Physical activities, combined with healthy eating habits, are the most efficient and healthful ways to control weight. Physical inactivity is the major contributor to overweight in children, with excessive television viewing largely responsible for this inactivity. A large population study reported that pre-school and school aged children spend an average of 4 to 5 hours daily watching TV. High calorie foods are most often consumed during these time periods. The American Academy of Pediatrics recommends that parents limit the amount of TV viewing for children to less than two hours a day. In addition, it is recommended that children partake in non-stop exercise for 20 to 30 minutes at least three to fives times a week. Daily exercise is preferred.

Simple ways to increase a family's physical activity include the following:

Be a role model for your children. Children are more likely to be active if they see parents and care providers who exercise regularly.

Reduce sedentary activities. Include family activities that provide exercise and enjoyment in the daily schedule. Plan an after dinner walk or bike ride rather than or before TV watching.

Consider your child's needs. Be sensitive. Children, but particularly overweight children, may feel uncomfortable about participating in certain activities. Help your children find physical activities that they can enjoy and are not embarrassing or too difficult. Swimming, bicycling, walking, running are all aerobic activities that do not require athletic talent.

Teaching and modeling healthy food choices and eating practices will help children develop healthy eating habits for a lifetime. Children's diets must provide enough energy and essential nutrients for proper growth and development. Children should never be placed on a restrictive diet to lose weight, unless a doctor supervises one for medical reasons. Limiting what children eat may be harmful to their health and interfere with their growth and development.

Guide family choices. Parents and care providers should offer a wide variety of food from each of the food groups of the Food Guide Pyramid. Make a wide variety of foods available including fresh fruits and vegetables. All foods, even those that are high in fat or sugar, have a place in the diet - in moderation.

Make small changes. Making small changes in the amount of fat in the family's diet is a good way to prevent excessive weight gain. Fat should not be restricted in the diets of children younger than two years of age. After that age, children should gradually adopt a diet that contain no more than 30 percent of calories from fat by the time the child is five years old. Saturated fats should be limited to less than ten percent of the total calories.

Plan for snacks. Continuous snacking may lead to overeating. Healthy, satisfying snacks, low in sugar and fat, planned at specific times during the day should be part of a nutritious diet. Designate areas of the home for eating such as the dining room or kitchen. Sacking in front of the TV or "on-the-run" often leads to overeating.

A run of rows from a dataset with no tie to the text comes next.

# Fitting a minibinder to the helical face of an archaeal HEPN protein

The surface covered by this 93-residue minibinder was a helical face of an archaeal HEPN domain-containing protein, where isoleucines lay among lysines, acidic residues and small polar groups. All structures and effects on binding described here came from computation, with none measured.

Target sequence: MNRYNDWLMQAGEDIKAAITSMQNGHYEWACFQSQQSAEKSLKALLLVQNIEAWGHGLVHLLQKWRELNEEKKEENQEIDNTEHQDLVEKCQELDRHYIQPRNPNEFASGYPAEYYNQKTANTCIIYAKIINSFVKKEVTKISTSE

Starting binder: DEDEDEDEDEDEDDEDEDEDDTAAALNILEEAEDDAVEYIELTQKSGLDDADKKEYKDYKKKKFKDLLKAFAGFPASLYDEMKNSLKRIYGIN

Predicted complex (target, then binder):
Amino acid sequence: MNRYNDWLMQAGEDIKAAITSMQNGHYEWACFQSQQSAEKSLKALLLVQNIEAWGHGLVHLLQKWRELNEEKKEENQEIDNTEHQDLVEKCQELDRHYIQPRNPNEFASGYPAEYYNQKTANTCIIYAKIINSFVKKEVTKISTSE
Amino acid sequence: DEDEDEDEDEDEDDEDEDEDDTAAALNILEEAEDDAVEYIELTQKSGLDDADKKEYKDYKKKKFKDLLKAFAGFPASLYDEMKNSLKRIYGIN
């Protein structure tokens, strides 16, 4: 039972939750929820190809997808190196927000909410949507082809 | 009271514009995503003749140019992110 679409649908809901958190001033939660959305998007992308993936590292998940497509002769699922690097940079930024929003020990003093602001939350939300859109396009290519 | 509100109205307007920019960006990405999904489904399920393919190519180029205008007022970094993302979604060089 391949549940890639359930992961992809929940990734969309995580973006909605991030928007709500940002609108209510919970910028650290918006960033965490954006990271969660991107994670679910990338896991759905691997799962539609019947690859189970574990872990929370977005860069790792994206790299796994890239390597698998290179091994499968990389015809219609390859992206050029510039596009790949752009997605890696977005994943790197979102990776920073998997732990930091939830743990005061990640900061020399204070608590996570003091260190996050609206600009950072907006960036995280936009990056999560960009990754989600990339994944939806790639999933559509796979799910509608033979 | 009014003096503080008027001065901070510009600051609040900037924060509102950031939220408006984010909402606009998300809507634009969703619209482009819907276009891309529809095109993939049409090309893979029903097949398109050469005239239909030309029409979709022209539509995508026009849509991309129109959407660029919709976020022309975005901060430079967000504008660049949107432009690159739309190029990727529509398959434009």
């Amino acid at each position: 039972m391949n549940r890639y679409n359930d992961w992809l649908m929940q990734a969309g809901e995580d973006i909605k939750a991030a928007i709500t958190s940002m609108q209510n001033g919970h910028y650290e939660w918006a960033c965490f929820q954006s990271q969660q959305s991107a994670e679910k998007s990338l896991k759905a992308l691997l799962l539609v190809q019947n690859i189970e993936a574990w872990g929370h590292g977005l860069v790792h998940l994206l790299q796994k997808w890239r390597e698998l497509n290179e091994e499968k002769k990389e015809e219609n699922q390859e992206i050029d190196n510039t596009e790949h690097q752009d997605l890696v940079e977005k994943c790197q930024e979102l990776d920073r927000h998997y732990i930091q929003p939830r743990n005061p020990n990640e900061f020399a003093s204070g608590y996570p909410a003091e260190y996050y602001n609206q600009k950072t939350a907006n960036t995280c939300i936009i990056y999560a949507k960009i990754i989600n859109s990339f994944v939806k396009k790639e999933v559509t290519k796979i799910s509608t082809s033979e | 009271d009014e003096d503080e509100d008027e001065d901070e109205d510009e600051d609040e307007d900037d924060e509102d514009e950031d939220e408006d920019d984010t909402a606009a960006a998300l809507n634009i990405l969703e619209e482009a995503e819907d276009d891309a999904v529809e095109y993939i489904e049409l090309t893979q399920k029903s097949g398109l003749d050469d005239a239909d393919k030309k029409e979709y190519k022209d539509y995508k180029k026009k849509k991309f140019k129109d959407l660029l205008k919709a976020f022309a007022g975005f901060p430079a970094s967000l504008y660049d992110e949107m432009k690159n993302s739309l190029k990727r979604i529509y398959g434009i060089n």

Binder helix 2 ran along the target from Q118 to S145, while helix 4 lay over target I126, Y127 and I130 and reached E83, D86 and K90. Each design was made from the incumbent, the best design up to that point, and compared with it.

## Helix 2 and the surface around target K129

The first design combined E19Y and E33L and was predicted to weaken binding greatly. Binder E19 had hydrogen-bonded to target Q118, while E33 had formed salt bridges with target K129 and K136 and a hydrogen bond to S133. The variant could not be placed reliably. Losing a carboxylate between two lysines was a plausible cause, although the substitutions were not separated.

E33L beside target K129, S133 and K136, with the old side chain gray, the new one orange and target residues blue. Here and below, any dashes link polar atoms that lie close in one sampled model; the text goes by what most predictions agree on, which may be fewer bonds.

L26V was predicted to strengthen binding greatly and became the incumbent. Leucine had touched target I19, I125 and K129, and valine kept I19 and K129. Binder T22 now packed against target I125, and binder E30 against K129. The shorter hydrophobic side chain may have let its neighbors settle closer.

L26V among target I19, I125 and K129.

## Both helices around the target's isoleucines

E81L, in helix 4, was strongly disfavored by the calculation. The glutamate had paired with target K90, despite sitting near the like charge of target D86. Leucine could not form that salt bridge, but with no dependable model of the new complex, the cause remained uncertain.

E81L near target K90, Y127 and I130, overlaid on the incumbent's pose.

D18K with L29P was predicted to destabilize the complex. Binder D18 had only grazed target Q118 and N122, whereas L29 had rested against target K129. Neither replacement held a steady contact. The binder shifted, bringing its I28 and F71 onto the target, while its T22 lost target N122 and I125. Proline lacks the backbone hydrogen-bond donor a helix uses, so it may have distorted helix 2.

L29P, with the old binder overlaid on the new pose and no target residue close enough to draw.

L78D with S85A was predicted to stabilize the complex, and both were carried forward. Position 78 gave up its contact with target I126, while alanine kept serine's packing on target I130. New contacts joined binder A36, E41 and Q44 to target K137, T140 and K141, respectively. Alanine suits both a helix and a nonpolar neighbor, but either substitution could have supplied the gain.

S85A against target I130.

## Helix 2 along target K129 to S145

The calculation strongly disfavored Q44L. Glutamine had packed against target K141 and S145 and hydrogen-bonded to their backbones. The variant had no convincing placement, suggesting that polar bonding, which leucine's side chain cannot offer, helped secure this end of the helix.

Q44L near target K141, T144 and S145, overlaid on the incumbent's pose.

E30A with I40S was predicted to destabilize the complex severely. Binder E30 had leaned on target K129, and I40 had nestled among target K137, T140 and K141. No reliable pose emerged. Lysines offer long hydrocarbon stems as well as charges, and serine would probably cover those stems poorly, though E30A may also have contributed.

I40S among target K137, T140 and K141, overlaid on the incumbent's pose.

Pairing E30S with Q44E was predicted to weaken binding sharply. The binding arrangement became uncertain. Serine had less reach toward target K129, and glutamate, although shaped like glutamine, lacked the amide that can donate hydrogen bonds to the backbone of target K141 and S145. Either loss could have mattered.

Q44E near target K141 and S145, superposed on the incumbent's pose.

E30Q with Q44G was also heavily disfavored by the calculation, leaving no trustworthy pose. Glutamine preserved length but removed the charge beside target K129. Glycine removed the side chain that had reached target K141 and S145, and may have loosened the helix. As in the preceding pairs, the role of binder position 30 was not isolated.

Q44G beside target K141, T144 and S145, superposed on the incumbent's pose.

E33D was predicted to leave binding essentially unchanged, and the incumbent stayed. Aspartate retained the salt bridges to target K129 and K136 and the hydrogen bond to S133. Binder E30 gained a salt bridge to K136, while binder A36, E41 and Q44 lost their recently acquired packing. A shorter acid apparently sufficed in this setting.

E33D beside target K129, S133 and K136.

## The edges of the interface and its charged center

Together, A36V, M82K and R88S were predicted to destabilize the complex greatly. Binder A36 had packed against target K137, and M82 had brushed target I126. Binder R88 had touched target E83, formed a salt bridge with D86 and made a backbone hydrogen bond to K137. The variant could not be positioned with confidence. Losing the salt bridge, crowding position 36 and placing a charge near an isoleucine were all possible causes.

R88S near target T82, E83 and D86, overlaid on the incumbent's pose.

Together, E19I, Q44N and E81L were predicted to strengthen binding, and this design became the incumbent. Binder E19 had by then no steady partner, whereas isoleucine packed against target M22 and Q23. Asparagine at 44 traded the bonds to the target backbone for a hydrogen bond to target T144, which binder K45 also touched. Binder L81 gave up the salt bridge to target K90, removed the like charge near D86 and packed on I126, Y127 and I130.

Food is not a reward. When foods such as sweets are used as a reward, children may assume that these foods are better or more valuable that other foods. Similarly, withholding food as a punishment may lead children to worry that they will not get enough food and may lead to over-eating at meal times or even "sneaking" food.

Mealtimes should be pleasant. Encourage family mealtime interaction without scolding or grievances. Adults should model eating slowly. Slow eating during a meal helps the child learn how to interpret cues for hunger and fullness and how to regulate how much he or she eats.

Set a good example. Children are good learners. They learn best by example. By being physically active and making healthy food choices, parents will teach children healthy lifestyle habits that he or she can follow for the rest of their lives.